ASSIGNMENT – The following entries should be restated word for word, pictures excluded.

Saved entries
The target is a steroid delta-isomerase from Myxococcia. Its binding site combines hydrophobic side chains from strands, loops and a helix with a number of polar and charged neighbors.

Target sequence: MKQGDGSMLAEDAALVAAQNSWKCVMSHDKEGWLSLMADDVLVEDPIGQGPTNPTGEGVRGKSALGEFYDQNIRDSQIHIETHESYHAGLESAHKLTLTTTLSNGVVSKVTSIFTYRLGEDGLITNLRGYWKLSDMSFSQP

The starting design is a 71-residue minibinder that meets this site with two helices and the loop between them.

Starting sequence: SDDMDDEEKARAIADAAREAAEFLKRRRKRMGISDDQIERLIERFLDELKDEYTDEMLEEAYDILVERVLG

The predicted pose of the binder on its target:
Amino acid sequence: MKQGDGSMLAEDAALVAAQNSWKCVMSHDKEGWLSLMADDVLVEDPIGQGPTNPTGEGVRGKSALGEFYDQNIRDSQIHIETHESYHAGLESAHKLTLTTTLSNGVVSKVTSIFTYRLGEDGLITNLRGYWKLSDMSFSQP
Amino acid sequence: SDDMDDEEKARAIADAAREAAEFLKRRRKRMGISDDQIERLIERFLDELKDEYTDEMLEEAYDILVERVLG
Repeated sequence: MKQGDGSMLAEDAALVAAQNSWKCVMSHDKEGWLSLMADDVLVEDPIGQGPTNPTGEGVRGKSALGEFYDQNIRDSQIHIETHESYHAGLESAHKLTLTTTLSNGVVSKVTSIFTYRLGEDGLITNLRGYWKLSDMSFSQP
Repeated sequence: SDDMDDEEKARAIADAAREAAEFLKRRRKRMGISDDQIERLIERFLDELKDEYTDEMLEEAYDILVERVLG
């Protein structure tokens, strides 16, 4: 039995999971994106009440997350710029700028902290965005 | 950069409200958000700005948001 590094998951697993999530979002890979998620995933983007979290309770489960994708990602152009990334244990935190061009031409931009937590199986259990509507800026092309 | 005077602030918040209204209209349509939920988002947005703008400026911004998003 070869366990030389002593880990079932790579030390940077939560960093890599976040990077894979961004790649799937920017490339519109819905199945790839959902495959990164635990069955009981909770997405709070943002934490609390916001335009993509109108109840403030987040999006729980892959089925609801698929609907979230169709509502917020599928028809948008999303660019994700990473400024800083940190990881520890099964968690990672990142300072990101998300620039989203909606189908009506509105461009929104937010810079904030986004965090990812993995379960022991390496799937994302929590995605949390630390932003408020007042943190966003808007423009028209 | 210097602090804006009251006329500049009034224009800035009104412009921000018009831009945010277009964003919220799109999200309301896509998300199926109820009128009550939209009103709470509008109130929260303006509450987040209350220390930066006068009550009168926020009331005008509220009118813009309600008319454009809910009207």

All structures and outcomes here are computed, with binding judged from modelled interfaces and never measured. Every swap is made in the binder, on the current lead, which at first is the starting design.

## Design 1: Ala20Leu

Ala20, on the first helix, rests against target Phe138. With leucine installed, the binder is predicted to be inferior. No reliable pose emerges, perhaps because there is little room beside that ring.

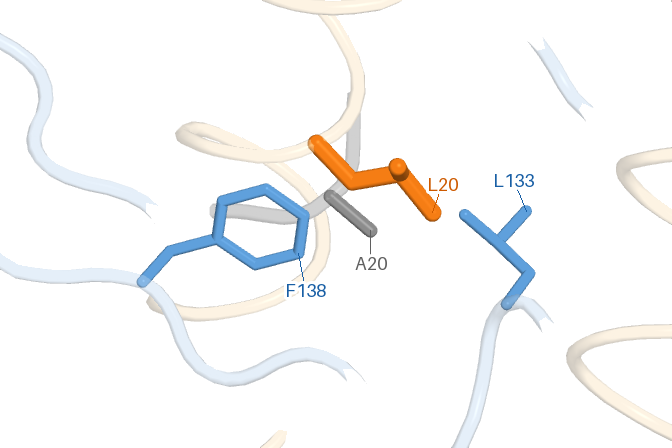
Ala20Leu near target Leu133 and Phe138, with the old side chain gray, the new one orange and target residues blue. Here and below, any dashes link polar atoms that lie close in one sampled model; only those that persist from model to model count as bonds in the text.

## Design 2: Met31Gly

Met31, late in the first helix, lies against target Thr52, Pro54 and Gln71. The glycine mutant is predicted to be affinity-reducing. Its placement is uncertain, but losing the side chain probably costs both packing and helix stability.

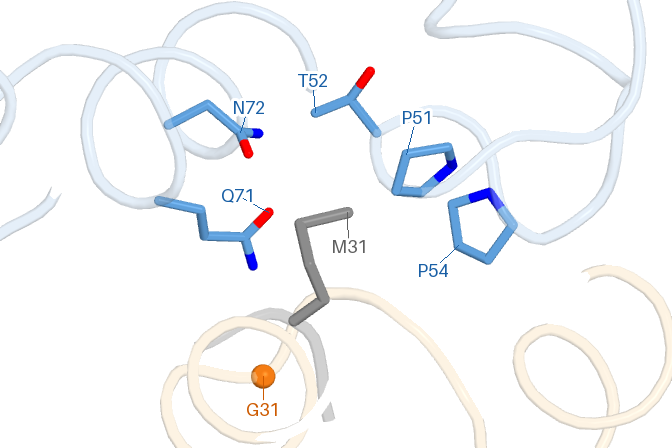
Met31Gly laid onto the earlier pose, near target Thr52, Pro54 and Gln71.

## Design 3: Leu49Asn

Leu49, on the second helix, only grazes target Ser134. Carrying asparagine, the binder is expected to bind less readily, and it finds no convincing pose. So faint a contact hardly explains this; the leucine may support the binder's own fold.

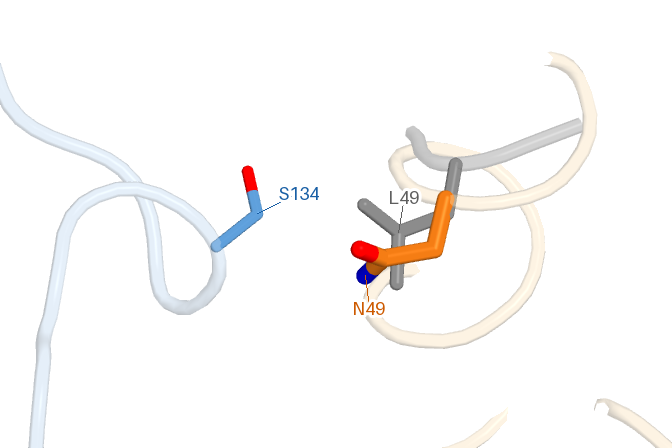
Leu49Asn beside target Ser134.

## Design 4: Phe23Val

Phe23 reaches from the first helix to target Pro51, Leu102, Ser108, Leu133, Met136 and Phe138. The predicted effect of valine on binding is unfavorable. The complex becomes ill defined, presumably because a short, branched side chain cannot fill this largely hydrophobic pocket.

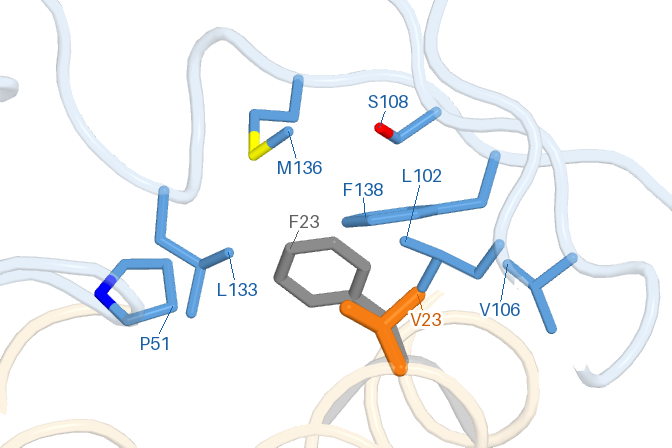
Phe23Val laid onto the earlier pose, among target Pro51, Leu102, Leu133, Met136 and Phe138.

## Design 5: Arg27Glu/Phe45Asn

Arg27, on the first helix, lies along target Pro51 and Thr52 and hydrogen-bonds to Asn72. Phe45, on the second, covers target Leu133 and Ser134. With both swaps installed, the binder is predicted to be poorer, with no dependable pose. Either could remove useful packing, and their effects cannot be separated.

REPLY –
The target is a steroid delta-isomerase from Myxococcia. Its binding site combines hydrophobic side chains from strands, loops and a helix with a number of polar and charged neighbors.

Target sequence: MKQGDGSMLAEDAALVAAQNSWKCVMSHDKEGWLSLMADDVLVEDPIGQGPTNPTGEGVRGKSALGEFYDQNIRDSQIHIETHESYHAGLESAHKLTLTTTLSNGVVSKVTSIFTYRLGEDGLITNLRGYWKLSDMSFSQP

The starting design is a 71-residue minibinder that meets this site with two helices and the loop between them.

Starting sequence: SDDMDDEEKARAIADAAREAAEFLKRRRKRMGISDDQIERLIERFLDELKDEYTDEMLEEAYDILVERVLG

The predicted pose of the binder on its target:
Amino acid sequence: MKQGDGSMLAEDAALVAAQNSWKCVMSHDKEGWLSLMADDVLVEDPIGQGPTNPTGEGVRGKSALGEFYDQNIRDSQIHIETHESYHAGLESAHKLTLTTTLSNGVVSKVTSIFTYRLGEDGLITNLRGYWKLSDMSFSQP
Amino acid sequence: SDDMDDEEKARAIADAAREAAEFLKRRRKRMGISDDQIERLIERFLDELKDEYTDEMLEEAYDILVERVLG
Repeated sequence: MKQGDGSMLAEDAALVAAQNSWKCVMSHDKEGWLSLMADDVLVEDPIGQGPTNPTGEGVRGKSALGEFYDQNIRDSQIHIETHESYHAGLESAHKLTLTTTLSNGVVSKVTSIFTYRLGEDGLITNLRGYWKLSDMSFSQP
Repeated sequence: SDDMDDEEKARAIADAAREAAEFLKRRRKRMGISDDQIERLIERFLDELKDEYTDEMLEEAYDILVERVLG
């Protein structure tokens, strides 16, 4: 039995999971994106009440997350710029700028902290965005 | 950069409200958000700005948001 590094998951697993999530979002890979998620995933983007979290309770489960994708990602152009990334244990935190061009031409931009937590199986259990509507800026092309 | 005077602030918040209204209209349509939920988002947005703008400026911004998003 070869366990030389002593880990079932790579030390940077939560960093890599976040990077894979961004790649799937920017490339519109819905199945790839959902495959990164635990069955009981909770997405709070943002934490609390916001335009993509109108109840403030987040999006729980892959089925609801698929609907979230169709509502917020599928028809948008999303660019994700990473400024800083940190990881520890099964968690990672990142300072990101998300620039989203909606189908009506509105461009929104937010810079904030986004965090990812993995379960022991390496799937994302929590995605949390630390932003408020007042943190966003808007423009028209 | 210097602090804006009251006329500049009034224009800035009104412009921000018009831009945010277009964003919220799109999200309301896509998300199926109820009128009550939209009103709470509008109130929260303006509450987040209350220390930066006068009550009168926020009331005008509220009118813009309600008319454009809910009207």

All structures and outcomes here are computed, with binding judged from modelled interfaces and never measured. Every swap is made in the binder, on the current lead, which at first is the starting design.

## Design 1: Ala20Leu

Ala20, on the first helix, rests against target Phe138. With leucine installed, the binder is predicted to be inferior. No reliable pose emerges, perhaps because there is little room beside that ring.

Ala20Leu near target Leu133 and Phe138, with the old side chain gray, the new one orange and target residues blue. Here and below, any dashes link polar atoms that lie close in one sampled model; only those that persist from model to model count as bonds in the text.

## Design 2: Met31Gly

Met31, late in the first helix, lies against target Thr52, Pro54 and Gln71. The glycine mutant is predicted to be affinity-reducing. Its placement is uncertain, but losing the side chain probably costs both packing and helix stability.

Met31Gly laid onto the earlier pose, near target Thr52, Pro54 and Gln71.

## Design 3: Leu49Asn

Leu49, on the second helix, only grazes target Ser134. Carrying asparagine, the binder is expected to bind less readily, and it finds no convincing pose. So faint a contact hardly explains this; the leucine may support the binder's own fold.

Leu49Asn beside target Ser134.

## Design 4: Phe23Val

Phe23 reaches from the first helix to target Pro51, Leu102, Ser108, Leu133, Met136 and Phe138. The predicted effect of valine on binding is unfavorable. The complex becomes ill defined, presumably because a short, branched side chain cannot fill this largely hydrophobic pocket.

Phe23Val laid onto the earlier pose, among target Pro51, Leu102, Leu133, Met136 and Phe138.

## Design 5: Arg27Glu/Phe45Asn

Arg27, on the first helix, lies along target Pro51 and Thr52 and hydrogen-bonds to Asn72. Phe45, on the second, covers target Leu133 and Ser134. With both swaps installed, the binder is predicted to be poorer, with no dependable pose. Either could remove useful packing, and their effects cannot be separated.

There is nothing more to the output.